The sculpture was about nine feet tall, an Amazonian or Lachaisian woman with a stump for a head and skin made of plastic tiles—Shrinky Dink plastic, I realized as I got closer. On each of the die-face-sized tiles Maryanne had drawn some portion of the figure’s oddly shaped body in colored pencil: part of a toenail or ankle, part of a navel or areola, or just a square of peach-flesh skin. When I kneeled down, I saw that the figure’s dark pubic hair was suggested by tile-sized drawings or tracings of Freud’s head (“the Shrinky Shrink,” Maryanne later explained). The imbricated tiles tinkled from the breeze of my waving hand, since they weren’t stuck like skin to a hidden skeleton as I’d imagined on first glance, but were finely punctured and hung by fishing line from a framework of white cardboard and silver wire, resulting in an impressive if not unquestionably beautiful mosaic sculpture. I was still studying the thing when Maryanne returned to the room. “This is fantastic,” I said. She thanked me and described in unintelligible detail her ingenious method for making the sculpture. I complimented her again. “It’s too lumpy, though,” she said, “and I can’t figure out how to make her head.”

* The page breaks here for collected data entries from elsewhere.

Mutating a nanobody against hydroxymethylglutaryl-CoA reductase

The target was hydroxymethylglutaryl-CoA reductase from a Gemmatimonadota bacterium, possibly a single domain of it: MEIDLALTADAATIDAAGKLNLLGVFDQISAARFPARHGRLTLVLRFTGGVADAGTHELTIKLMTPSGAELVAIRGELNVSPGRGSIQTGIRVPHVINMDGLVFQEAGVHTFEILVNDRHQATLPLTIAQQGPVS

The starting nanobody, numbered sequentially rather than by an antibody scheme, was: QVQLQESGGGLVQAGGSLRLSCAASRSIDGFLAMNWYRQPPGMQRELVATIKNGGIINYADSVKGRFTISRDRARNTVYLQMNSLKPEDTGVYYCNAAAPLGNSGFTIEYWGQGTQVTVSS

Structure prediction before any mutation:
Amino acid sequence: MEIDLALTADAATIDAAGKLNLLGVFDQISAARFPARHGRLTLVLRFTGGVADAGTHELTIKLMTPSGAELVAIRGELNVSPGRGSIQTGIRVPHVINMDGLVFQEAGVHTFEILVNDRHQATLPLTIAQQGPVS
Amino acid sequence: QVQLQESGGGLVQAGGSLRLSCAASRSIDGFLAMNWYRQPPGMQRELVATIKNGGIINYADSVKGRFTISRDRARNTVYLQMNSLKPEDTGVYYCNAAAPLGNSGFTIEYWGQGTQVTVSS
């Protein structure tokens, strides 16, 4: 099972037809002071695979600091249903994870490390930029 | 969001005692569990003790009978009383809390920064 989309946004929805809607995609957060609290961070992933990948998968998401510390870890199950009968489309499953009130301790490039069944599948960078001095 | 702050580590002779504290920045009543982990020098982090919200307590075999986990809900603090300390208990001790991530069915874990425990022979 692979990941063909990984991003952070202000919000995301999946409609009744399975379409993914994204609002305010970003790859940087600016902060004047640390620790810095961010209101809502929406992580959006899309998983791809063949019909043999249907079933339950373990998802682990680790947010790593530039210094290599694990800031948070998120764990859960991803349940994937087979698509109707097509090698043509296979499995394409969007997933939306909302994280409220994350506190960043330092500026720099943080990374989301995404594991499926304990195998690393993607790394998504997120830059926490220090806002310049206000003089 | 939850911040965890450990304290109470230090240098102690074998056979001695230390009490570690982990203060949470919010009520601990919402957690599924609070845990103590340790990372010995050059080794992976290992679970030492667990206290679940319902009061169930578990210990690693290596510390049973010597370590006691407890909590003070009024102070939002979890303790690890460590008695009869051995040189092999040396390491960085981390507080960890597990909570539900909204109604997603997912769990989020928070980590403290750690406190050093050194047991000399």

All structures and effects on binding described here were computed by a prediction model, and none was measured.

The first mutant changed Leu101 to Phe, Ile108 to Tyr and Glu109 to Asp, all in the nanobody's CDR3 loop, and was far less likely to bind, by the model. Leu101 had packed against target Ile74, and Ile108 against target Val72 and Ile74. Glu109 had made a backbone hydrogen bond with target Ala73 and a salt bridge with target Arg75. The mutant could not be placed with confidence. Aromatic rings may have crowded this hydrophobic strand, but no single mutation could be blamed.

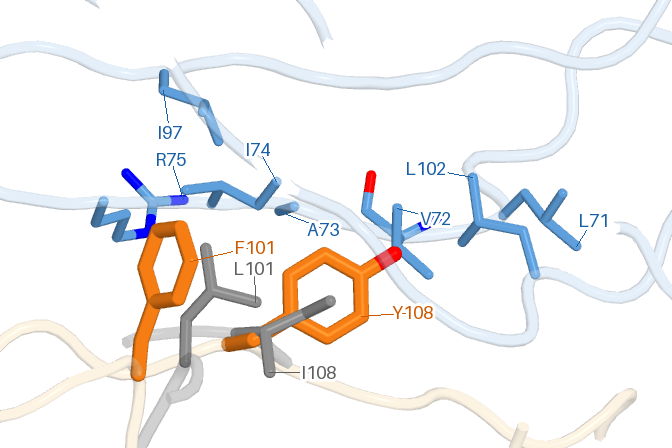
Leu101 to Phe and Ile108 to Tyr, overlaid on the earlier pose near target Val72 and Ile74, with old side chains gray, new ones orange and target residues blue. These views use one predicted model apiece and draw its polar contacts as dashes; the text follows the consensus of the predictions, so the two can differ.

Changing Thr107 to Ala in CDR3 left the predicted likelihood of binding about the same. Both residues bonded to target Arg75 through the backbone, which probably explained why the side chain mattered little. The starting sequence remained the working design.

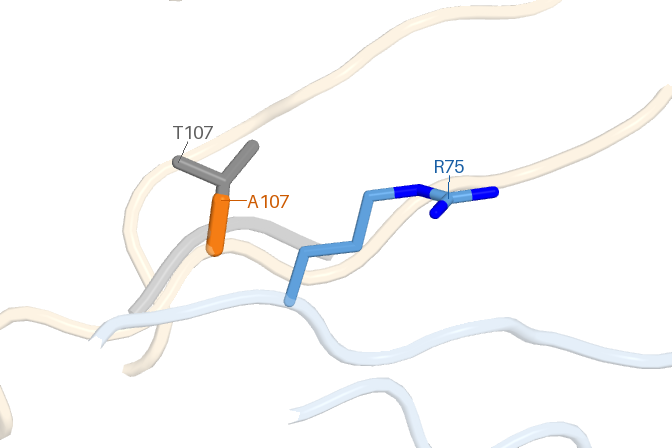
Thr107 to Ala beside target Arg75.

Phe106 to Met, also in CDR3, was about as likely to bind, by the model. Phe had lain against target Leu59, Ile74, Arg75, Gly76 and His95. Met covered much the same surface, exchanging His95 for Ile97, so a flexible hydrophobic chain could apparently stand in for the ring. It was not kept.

She walked over to her dresser, on top of which there were maybe a dozen tapes and CDs, a boom box, and a school portrait of Rowan, manifesting the genre’s ironies, I hoped, in that the most contortedly counterfeit school-photo smiles are forced by the purest of heart. She put on a Tricky CD and sat down on the edge of her queen-sized bed, dressed with a quilt made of brick-sized patches of small-town suits. I sat down next to her. “So did you go to art school?” I said.

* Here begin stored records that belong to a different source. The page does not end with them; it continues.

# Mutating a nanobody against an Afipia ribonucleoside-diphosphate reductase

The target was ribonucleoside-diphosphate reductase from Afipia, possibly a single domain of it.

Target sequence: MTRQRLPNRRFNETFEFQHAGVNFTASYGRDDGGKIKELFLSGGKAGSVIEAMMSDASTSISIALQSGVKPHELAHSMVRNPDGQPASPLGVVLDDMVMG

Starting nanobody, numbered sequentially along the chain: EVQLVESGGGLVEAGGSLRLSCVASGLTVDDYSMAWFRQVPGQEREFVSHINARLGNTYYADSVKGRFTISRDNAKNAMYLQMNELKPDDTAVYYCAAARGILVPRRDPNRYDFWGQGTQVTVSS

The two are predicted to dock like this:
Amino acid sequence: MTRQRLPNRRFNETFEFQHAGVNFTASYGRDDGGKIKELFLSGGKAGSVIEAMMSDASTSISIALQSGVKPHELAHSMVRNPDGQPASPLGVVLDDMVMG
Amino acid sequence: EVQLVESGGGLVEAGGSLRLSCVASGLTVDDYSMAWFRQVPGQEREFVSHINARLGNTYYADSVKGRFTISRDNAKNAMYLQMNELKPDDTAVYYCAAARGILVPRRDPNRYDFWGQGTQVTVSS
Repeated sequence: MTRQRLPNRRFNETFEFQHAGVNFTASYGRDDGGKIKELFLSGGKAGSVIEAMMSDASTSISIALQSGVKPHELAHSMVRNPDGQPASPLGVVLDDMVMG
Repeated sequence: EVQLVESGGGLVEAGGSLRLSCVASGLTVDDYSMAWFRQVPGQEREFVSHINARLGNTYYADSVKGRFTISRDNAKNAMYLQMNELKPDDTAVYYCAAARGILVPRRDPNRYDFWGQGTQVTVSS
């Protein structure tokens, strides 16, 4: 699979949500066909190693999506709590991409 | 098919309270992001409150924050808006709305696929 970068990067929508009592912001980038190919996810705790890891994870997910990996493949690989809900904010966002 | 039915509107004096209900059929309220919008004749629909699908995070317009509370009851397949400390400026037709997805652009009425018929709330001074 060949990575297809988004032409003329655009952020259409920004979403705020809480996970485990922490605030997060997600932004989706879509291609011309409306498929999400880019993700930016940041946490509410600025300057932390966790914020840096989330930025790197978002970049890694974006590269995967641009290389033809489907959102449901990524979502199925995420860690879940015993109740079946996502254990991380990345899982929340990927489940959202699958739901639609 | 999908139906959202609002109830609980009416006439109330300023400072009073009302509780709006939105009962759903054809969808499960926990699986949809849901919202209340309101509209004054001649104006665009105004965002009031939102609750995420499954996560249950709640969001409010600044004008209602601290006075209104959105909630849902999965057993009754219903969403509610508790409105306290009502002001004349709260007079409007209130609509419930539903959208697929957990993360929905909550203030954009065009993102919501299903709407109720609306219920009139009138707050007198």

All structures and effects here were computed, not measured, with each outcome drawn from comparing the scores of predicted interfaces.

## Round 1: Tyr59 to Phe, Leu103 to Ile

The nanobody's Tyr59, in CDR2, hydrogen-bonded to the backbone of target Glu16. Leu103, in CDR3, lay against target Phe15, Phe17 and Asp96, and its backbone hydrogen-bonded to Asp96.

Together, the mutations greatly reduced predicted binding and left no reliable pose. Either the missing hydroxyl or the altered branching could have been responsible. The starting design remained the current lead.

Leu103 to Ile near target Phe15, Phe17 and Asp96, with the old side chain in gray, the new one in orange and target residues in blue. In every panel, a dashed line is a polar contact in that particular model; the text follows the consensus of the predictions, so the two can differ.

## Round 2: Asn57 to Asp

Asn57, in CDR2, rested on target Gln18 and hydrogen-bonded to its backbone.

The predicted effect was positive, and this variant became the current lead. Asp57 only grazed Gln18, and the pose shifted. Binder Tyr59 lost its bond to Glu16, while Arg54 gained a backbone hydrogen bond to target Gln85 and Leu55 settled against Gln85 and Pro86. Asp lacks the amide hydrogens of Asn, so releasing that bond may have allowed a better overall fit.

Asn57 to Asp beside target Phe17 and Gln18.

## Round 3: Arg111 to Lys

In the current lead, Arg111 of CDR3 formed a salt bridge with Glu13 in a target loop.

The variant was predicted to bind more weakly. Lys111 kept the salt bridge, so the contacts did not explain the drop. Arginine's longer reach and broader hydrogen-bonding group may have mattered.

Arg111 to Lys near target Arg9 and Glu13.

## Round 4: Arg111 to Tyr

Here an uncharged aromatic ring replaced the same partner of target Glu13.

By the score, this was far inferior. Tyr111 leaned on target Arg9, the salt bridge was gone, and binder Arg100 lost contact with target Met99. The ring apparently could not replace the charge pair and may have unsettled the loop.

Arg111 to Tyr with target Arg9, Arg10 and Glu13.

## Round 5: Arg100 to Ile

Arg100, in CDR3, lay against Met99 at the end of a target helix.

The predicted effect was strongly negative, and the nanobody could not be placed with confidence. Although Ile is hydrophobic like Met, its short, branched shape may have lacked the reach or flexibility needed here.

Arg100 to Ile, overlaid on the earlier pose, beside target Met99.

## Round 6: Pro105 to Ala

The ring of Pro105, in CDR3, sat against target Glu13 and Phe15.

She laughed. “I can’t afford art school. I just wing it. I’m almost a folk artist. When they interview me, I’m gonna act super bumpkiny.”

“You think they’ll buy that? I mean, you’re in Chicago and all.”

“I don’t really think there’ll be interviews.”

“There might be.”

“I still need to make the head.”

“I like how swirly this music sounds,” I said, and lay down with my legs still hanging over the bed, my boots grazing the floor. I turned my head to look at the trophies on Rowan’s dresser. The quilt smelled like the corner of a storage closet that was itself in the corner of a thrift store’s back room. The trophies were topped with chess knights and kings, bowling balls and bowlers, tennis rackets and players, curling stones and brooms. “Rowan must be really smart and athletic,” I said.